CourtArizona Court of Appeals

Janet H. Metcalf, PC, Yuma, By Janet H. Metcalf, Counsel for Petitioner/Appellant

S. Alan Cook, PC, Phoenix, By S. Alan Cook, Sharon L. Ottenberg, Counsel for Respondent/Appellee

Judge James B. Morse Jr. delivered the opinion of the Court, in which Presiding Judge Kenton D. Jones and Judge Diane M. Johnsen joined.

MORSE, Judge:

¶1 Jeanne Beltran Geronimo ("Wife") appeals from the denial of her petition to require Daniel D. DeLintt ("Husband") to pay her community interest in his federal retirement benefits as of the date he became eligible to retire. We hold that Wife did not waive the right to request an order for direct payment because the decree of dissolution deferred resolution of that issue. Therefore, we vacate the order and remand to the superior court for further proceedings consistent with this decision.

FACTS AND PROCEDURAL BACKGROUND

¶2 During their marriage, Husband worked for the United States Border Patrol. As a federal employee, Husband participates in the Federal Employee Retirement System ("FERS"). 5 U.S.C. §§ 8401 - 8479. When they divorced in 2010, Husband still worked for the Border Patrol and was not yet eligible to retire.

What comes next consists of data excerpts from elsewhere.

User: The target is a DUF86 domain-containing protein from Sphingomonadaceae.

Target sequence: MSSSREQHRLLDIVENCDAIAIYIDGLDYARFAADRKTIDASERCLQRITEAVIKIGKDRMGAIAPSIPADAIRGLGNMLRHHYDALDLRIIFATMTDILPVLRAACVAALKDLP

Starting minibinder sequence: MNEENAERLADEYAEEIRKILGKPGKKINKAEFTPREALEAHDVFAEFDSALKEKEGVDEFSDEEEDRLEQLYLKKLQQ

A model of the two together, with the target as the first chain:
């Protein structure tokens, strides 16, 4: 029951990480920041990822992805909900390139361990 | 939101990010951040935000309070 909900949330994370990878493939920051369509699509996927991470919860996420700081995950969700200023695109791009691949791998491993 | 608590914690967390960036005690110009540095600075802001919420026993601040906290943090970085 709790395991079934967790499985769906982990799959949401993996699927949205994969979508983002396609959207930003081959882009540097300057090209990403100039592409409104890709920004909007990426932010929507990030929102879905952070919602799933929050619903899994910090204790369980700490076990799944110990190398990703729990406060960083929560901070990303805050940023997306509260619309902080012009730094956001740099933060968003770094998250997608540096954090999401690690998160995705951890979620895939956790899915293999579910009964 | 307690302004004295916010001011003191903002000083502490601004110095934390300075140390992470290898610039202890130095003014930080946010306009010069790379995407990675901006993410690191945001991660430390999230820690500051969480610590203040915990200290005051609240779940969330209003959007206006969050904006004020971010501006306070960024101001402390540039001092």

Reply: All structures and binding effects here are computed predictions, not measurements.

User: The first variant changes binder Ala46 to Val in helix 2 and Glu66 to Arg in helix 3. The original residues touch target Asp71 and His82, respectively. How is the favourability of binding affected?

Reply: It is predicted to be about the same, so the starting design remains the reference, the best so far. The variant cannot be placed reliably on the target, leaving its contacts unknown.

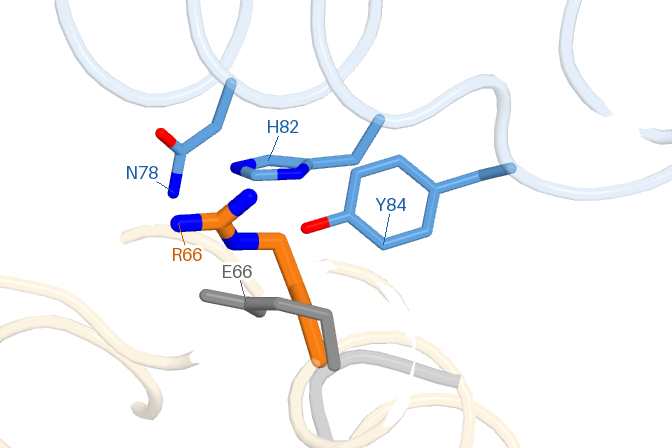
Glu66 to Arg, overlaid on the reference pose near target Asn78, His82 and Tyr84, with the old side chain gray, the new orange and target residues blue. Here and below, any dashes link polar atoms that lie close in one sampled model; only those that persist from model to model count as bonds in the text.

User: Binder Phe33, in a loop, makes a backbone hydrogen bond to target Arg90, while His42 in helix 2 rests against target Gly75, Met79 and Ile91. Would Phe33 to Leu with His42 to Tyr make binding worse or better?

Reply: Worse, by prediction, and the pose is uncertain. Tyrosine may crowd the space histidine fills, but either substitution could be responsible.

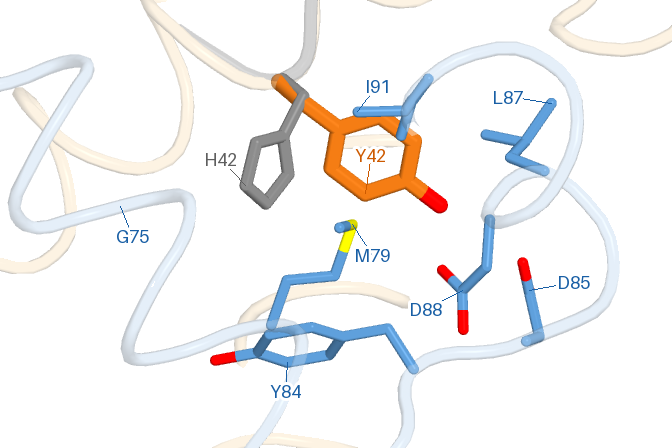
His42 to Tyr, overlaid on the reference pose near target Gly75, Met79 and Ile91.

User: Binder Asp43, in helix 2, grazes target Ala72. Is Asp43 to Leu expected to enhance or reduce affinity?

¶3 The parties agreed to equally divide the community interest in Husband's FERS benefits. Consistent with this agreement, the divorce decree provided that:

The petitioner and respondent shall equally divide the community interest in the FERS defined retirement benefit plan of the respondent ... [T]he parties shall equally divide the fee of Brian Daum to prepare any necessary domestic relations orders or Federal Retirement Orders to divide the [Thrift Savings Plan] and FERS plans consistent with this decree. The Court reserves jurisdiction to resolve any disputes regarding the division of these retirement plans.

¶4 In December 2017, Wife petitioned to enforce this provision in the decree, alleging that Husband was eligible to retire. Wife asked the court to order Husband to pay Wife her share of the retirement benefits directly if he chose to continue working, as authorized in Koelsch v. Koelsch, 148 Ariz. 176, 185, 713 P.2d 1234, 1243 (1986). The reimbursement payments owed by an employee spouse who chooses to continue working after becoming eligible to retire are known as Koelsch payments.

¶5 Husband moved to dismiss the petition, arguing that Wife waived any claim for Koelsch payments because she did not request them at the time of the divorce and did not appeal the decree. Husband also argued that federal law precludes Koelsch payments for FERS benefits. Wife responded that she did not waive this claim because the decree reserved jurisdiction to determine future payments. The superior court denied the motion to dismiss and ordered the parties to address how Boncoskey v. Boncoskey, 216 Ariz. 448, 167 P.3d 705 (App. 2007), affected Wife’s right to Koelsch payments.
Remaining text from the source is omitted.